‘They almost killed my child’: Family accuses Southlake hospital of negligence
A North Texas family is suing Methodist Southlake Medical Center, accusing the hospital and one of its doctors of ignoring their son’s obvious signs of medical distress and discharging him without giving him the proper care.
Nicholas Mata, 12, is still recovering from his near-death experience, said his mom Reasa Selph of Roanoke.
“They almost killed my child,” Selph said. “And no one is holding them accountable.”
Selph has been working since 2023 to try and do so. She’s filed complaints with the Texas Medical Board, the Texas Board of Nursing, the federal government, and advocated for legislative changes in Austin in addition to filing the lawsuit in Tarrant County District Court.
“Our whole goal is that this just doesn’t happen again,” Selph said.
The lawsuit, which was first reported by the Dallas Morning News, accuses the hospital, Dr. Teresa Proietti, and three physician staffing groups of medical negligence and violating the federal Emergency Medical Treatment and Active Labor Act. Methodist Southlake declined to comment on pending litigation. In a legal filing, the hospital denied the family’s allegations. Attorneys listed for Proietti and the physician staffing groups did not immediately reply to requests for comment, although Proietti denied the allegations in an Aug. 4 legal filing.
The dispute started in December 2023, when Selph and her husband Antonio Mata twice took Nicholas to Methodist Southlake Medical Center.

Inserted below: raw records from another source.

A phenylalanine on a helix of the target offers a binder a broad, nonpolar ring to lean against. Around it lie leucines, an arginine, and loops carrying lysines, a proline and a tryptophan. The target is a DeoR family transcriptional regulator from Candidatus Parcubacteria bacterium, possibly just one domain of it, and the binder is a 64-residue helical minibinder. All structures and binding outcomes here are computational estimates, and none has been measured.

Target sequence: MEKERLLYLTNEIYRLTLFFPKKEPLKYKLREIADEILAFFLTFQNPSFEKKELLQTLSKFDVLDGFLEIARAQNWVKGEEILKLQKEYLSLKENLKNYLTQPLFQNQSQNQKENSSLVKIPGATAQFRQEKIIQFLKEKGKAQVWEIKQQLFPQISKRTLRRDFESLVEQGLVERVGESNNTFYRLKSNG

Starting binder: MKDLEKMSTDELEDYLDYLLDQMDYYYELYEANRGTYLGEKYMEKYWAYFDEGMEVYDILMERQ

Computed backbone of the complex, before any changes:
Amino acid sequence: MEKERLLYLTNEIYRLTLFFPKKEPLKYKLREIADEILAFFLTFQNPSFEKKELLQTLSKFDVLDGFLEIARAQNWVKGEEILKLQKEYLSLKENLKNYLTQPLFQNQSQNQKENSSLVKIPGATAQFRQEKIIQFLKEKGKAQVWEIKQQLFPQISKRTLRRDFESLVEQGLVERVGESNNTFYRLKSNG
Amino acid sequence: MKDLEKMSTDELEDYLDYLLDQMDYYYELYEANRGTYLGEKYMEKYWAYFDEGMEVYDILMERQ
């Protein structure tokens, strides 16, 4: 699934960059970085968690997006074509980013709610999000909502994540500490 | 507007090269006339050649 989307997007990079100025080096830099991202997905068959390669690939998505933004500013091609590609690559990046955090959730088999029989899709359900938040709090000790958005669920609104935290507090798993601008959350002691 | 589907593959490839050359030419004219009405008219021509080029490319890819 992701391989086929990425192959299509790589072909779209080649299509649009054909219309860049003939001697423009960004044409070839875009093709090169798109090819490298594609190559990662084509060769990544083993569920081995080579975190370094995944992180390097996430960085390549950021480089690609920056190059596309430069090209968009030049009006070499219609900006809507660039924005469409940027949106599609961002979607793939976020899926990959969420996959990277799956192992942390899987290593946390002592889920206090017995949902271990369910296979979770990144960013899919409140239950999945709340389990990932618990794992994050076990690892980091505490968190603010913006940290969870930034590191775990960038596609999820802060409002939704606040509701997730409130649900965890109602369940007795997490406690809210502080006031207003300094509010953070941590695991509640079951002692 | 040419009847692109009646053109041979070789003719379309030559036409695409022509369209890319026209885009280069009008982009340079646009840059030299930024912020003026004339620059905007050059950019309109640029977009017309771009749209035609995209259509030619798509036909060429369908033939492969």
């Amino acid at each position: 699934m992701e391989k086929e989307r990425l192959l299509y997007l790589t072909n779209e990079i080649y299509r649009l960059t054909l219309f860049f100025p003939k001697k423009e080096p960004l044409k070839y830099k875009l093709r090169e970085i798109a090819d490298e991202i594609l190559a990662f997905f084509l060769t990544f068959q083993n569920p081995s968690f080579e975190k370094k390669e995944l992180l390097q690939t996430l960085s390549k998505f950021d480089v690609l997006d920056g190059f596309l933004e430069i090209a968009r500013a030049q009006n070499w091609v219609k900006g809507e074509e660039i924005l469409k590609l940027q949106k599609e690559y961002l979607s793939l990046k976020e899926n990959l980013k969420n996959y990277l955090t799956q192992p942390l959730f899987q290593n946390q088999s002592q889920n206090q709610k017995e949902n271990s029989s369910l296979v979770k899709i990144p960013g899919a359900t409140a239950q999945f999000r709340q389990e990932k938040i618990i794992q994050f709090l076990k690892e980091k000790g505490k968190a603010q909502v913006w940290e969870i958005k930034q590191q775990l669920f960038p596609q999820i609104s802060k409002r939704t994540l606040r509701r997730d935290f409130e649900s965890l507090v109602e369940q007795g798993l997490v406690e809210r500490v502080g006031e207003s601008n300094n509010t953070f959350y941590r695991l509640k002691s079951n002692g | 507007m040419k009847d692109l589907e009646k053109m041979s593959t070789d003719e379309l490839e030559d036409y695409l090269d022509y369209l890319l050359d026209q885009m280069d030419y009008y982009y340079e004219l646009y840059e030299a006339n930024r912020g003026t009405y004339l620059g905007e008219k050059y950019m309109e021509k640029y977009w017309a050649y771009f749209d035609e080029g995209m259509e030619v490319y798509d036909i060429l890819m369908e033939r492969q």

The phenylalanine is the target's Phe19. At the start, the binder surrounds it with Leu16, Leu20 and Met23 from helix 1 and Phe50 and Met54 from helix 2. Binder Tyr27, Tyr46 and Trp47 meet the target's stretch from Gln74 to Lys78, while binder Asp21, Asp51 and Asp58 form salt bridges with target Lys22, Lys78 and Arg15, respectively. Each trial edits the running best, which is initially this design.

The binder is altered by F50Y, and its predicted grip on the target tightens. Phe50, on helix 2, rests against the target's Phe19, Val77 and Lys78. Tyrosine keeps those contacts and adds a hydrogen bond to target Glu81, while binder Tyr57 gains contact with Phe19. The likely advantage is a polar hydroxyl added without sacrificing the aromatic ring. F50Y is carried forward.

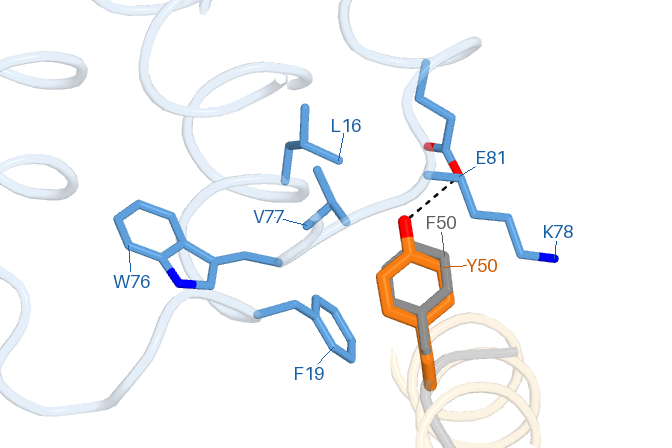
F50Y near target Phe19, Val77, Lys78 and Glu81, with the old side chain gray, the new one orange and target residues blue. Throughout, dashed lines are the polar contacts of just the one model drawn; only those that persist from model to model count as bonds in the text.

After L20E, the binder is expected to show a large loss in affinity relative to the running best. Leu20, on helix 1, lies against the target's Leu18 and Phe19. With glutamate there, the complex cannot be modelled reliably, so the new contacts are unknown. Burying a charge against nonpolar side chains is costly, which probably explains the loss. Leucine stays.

Nicholas’s symptoms started with the flu, but by Dec. 23 he couldn’t walk, and Selph and Mata took Nicholas to Methodist Southlake for the second time. The family was there for about two hours before Nicholas was discharged again, diagnosed with nausea, vomiting, and an upper respiratory infection.
On Christmas morning, Selph grew concerned again when Nicholas didn’t come downstairs to open presents. He was yellow and gray, and his blood pressure was so low that Selph thought the machine was broken, she said. She called their family doctor at home, and the doctor told them to take Nicholas straight to Cook Children’s Medical Center in Fort Worth.
There, Nicholas was admitted into the intensive care unit and doctors told Selph he was in septic shock. Septic shock is the most severe form of sepsis, and occurs when the body has an extreme reaction to an infection. At one point, Nicholas threw up a pint of blood, Selph said, and looked at his mother and said “it’s OK if I die.”
Nicholas spent the next month in the hospital, and has spent the months since continuing to receive medical treatment to recover.
While Nicholas has been recovering, Selph has been trying to hold Methodist accountable. She and Mata first sued the hospital last year, before dropping the suit to focus on legislative advocacy. They refiled the lawsuit in June. In addition, Selph complained to the Centers for Medicare and Medicaid Services, which regulates most hospitals in the U.S. CMS surveyed the hospital in 2024, and found that the hospital had failed to provide “an appropriate medical screening exam,” according to a copy of the federal agency’s survey included in the legal filings. CMS surveyors found that Nicholas had abnormal labs, elevated heart rate and decreased blood pressure when he was admitted to Methodist, but that those abnormalities were not communicated to Nicholas’ parents before he was discharged. The hospital “failed to recognize and treat sepsis and was inappropriately discharged,” according to the federal survey.